▸ **EXERCISE GOAL**
Look for the word "valine" in the material below. Copy each line that has it.

'''

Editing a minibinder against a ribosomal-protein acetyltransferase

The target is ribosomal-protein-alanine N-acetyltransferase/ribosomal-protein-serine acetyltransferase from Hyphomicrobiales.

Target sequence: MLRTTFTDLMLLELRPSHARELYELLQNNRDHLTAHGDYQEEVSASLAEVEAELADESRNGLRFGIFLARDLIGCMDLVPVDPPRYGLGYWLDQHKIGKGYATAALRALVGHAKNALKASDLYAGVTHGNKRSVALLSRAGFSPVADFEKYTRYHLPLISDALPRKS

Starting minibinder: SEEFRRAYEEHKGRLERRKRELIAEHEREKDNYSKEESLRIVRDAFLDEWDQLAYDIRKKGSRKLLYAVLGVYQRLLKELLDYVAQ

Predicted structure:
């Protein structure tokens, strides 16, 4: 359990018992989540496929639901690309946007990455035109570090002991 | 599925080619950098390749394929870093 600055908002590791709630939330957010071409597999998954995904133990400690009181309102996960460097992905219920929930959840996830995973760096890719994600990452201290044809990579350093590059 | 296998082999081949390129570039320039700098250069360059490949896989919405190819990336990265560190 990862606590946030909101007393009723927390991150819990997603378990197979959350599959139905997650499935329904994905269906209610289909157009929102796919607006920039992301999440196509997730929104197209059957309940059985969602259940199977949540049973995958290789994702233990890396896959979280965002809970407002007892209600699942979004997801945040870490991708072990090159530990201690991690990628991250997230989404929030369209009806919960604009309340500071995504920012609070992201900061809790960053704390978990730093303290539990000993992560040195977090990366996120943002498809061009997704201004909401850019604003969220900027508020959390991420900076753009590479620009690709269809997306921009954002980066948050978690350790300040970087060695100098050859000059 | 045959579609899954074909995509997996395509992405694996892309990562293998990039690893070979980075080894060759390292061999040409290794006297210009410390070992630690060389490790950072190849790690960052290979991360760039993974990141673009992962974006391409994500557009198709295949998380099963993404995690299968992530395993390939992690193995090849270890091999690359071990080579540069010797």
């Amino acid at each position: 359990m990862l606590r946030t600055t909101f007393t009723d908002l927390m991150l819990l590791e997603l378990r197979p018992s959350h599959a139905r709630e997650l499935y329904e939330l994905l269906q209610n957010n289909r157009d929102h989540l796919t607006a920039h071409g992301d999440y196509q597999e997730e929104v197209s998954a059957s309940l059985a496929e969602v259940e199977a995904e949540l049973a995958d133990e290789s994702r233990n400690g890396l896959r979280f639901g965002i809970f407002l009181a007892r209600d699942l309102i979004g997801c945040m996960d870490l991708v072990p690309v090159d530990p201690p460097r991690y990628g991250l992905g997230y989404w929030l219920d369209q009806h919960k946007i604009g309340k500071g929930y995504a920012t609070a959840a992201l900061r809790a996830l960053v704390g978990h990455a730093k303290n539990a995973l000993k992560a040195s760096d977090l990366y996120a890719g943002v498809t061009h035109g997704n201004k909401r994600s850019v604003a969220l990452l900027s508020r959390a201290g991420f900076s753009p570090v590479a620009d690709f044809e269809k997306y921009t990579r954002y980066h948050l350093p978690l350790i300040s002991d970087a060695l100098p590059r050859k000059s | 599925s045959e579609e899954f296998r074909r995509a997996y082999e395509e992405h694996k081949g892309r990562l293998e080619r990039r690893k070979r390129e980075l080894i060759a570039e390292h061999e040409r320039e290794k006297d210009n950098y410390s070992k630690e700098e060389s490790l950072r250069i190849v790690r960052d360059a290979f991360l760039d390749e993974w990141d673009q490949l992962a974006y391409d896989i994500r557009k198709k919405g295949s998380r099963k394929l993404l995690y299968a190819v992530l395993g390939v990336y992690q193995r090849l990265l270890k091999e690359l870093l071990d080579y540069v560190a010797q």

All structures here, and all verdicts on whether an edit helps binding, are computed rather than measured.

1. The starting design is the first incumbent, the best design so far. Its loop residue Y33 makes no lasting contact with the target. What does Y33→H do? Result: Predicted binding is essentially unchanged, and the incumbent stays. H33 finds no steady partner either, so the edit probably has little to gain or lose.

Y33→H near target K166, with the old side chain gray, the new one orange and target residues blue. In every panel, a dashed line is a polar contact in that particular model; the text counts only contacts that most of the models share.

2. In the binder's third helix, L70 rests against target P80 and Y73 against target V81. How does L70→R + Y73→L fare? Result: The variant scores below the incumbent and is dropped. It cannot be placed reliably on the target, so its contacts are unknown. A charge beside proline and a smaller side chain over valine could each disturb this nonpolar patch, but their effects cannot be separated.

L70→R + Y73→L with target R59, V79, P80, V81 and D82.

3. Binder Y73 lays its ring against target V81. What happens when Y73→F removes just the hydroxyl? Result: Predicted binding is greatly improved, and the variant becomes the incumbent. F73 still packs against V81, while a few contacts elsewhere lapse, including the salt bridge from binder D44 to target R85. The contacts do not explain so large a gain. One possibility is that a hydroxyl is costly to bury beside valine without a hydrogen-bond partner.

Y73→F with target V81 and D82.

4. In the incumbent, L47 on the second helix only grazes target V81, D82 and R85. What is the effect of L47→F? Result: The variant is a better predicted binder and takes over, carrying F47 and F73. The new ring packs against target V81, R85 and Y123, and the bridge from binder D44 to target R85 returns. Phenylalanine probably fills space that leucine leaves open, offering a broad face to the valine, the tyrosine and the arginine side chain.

'''

▸ **RESPONSE TO THE EXERCISE**
2. In the binder's third helix, L70 rests against target P80 and Y73 against target V81. How does L70→R + Y73→L fare? Result: The variant scores below the incumbent and is dropped. It cannot be placed reliably on the target, so its contacts are unknown. A charge beside proline and a smaller side chain over valine could each disturb this nonpolar patch, but their effects cannot be separated.
3. Binder Y73 lays its ring against target V81. What happens when Y73→F removes just the hydroxyl? Result: Predicted binding is greatly improved, and the variant becomes the incumbent. F73 still packs against V81, while a few contacts elsewhere lapse, including the salt bridge from binder D44 to target R85. The contacts do not explain so large a gain. One possibility is that a hydroxyl is costly to bury beside valine without a hydrogen-bond partner.
4. In the incumbent, L47 on the second helix only grazes target V81, D82 and R85. What is the effect of L47→F? Result: The variant is a better predicted binder and takes over, carrying F47 and F73. The new ring packs against target V81, R85 and Y123, and the bridge from binder D44 to target R85 returns. Phenylalanine probably fills space that leucine leaves open, offering a broad face to the valine, the tyrosine and the arginine side chain.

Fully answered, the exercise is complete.